Monday, May 6, 2019: 2:30 PM
Redwood 5 (Nugget Casino Resort)
Dr. John Bakuckas , FAA William J Hughes Technical Center, Atlantic City Int Airport, NJ
Mr. Kevin Stonaker , FAA William J Hughes Technical Center, Atlantic City Int Airport, NJ
Mr. David Stanley , FAA William J Hughes Technical Center, Atlantic City Int Airport, NJ
Mr. Michael Kulak , Embraer, Sao Jose dos Campos, Brazil
Mr. Marcelo Bertoni , Embraer, São José dos Campos, Brazil
Dr. Carlos chaves , Embraer, Sao Jose dos Campos, Brazil
During the past decade, the aerospace industry has made significant advances in the development of emerging metallic structures technologies (EMST) aimed at being competitive with composite materials in performance while reducing manufacturing cost. The aluminum industry in particular has invested heavily in the development of new alloys and product forms, improved structural concepts, and more-efficient production and fabrication processes.

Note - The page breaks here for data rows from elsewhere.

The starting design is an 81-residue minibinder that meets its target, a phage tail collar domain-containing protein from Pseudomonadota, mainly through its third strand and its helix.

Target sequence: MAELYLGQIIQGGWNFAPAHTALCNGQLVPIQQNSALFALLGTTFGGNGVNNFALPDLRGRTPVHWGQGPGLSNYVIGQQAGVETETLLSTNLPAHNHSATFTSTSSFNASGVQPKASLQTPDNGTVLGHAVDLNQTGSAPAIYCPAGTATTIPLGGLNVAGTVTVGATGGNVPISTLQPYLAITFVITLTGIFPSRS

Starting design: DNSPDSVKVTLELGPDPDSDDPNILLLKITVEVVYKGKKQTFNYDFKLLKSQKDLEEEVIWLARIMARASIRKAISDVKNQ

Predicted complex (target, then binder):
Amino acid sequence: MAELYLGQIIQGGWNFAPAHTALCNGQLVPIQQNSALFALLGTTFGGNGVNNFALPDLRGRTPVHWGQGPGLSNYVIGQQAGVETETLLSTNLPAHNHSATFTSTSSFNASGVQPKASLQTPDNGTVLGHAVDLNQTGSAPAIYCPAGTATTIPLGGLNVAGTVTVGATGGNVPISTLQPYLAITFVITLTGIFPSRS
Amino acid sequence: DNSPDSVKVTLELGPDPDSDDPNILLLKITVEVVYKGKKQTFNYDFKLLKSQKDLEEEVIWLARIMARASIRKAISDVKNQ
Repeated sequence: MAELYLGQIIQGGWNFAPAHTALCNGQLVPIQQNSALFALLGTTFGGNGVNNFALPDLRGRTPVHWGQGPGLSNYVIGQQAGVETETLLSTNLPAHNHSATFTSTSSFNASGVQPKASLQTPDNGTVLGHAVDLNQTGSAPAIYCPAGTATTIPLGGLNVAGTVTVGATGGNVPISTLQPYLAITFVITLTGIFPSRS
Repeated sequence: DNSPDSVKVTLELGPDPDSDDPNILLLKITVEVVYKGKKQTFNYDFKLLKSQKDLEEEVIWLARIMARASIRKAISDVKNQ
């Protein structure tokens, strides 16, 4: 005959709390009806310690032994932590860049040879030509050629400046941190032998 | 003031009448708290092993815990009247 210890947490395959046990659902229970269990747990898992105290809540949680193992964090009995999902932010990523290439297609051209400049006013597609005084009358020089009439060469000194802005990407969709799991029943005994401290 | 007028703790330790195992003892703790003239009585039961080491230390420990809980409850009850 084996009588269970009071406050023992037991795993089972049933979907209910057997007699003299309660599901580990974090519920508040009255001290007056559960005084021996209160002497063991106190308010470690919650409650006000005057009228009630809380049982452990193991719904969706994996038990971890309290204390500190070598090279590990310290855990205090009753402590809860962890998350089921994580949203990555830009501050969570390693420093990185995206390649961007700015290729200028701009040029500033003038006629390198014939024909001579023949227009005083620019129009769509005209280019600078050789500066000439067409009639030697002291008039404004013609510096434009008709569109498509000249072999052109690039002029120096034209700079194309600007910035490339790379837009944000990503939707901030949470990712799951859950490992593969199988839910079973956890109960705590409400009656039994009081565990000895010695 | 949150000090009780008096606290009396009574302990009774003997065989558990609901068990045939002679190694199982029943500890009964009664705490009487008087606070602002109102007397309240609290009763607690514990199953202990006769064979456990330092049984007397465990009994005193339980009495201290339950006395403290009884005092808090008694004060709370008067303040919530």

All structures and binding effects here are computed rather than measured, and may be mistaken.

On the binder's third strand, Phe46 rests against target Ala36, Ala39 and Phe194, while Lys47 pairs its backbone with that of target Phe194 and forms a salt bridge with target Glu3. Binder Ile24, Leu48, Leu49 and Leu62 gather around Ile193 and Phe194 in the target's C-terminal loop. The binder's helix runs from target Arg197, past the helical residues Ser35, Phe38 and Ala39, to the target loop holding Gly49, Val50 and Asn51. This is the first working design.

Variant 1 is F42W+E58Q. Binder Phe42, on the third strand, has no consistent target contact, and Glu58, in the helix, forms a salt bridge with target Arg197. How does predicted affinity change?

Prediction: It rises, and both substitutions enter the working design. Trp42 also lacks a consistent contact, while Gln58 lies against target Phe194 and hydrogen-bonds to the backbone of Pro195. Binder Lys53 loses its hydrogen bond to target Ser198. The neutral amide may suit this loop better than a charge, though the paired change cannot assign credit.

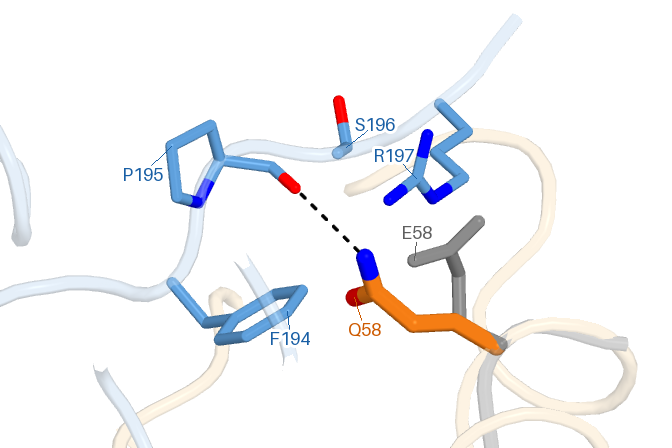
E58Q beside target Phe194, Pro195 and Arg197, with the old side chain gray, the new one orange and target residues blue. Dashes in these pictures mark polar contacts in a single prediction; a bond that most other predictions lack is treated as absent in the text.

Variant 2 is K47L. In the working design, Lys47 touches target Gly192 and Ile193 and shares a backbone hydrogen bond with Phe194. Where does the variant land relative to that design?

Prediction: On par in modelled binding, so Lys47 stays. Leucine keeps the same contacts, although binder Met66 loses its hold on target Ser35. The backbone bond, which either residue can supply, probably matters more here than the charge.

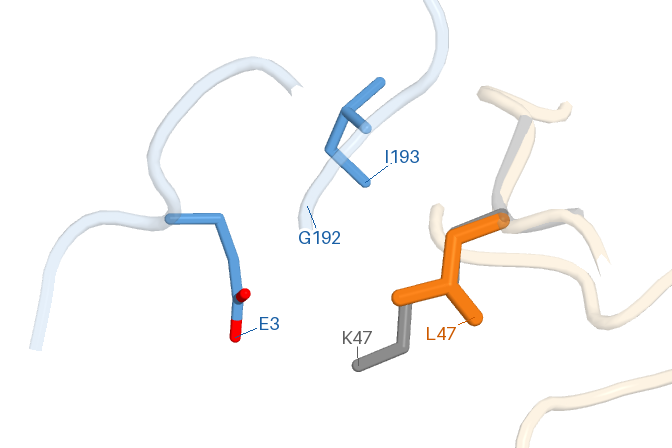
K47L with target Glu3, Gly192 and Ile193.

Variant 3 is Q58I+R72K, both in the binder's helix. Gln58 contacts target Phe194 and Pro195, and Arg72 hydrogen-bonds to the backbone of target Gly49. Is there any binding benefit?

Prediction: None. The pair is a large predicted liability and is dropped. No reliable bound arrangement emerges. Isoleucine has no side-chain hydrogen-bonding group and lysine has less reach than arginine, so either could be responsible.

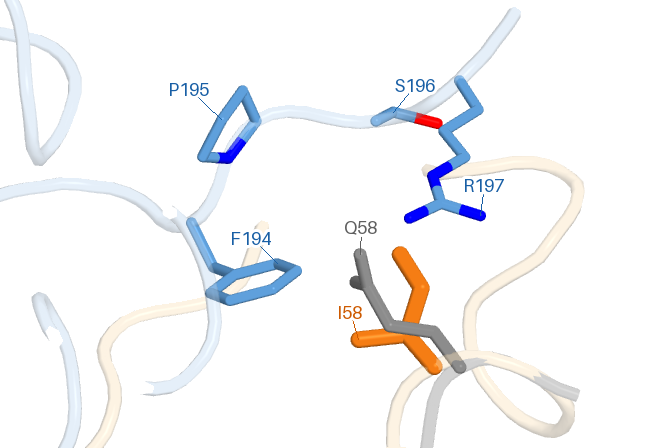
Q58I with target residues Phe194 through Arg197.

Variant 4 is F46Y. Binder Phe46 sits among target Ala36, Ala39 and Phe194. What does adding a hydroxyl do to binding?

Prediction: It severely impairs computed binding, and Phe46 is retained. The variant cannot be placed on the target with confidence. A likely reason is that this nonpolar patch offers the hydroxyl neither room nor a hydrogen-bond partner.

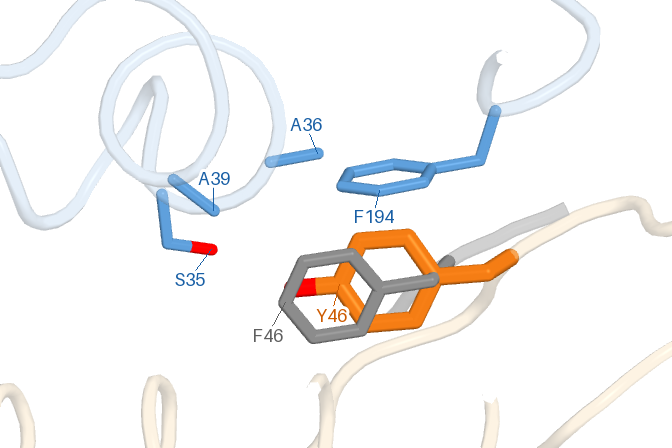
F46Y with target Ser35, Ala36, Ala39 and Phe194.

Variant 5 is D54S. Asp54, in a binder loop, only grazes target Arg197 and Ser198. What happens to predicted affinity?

The introduction of a new material or structural concept in the aerospace industry can be quite challenging. A significant amount of test data at the coupon, substructure, and structural level is needed to fully vet and properly assess a new technology and to understand potential certification and continued airworthiness issues. Large-scale testing provides data that capture more of the effects of the manufacturing and assembly process and provide a pathway to an increased technology readiness level. In recognizing these challenges, the FAA, Arconic, and Embraer have collaborated in an effort to evaluate several EMST through full-scale testing and analysis. The goal is to demonstrate the potential for fuselage concepts using EMST to improve durability and damage tolerance compared with the current baseline aluminum fuselage. Several EMST are being considered, including single piece frames, friction stir welded longitudinal skin joints, new metallic alloys (aluminum and aluminum-lithium), bonded stringers, and hybrid construction. In total, seven panels with various EMST are planned to be tested using the FAA’s Full-Scale Aircraft Structural Test Evaluation and Research fixture, which is designed for structural testing of fuselage panels and is capable of simulating aircraft service load conditions through synchronous application of mechanical and environmental loading conditions.

This paper/presentation will provide the AeroMat community an overview and update of this multi-year collaborative program, including test and analysis results of the first two panels and plans for future work.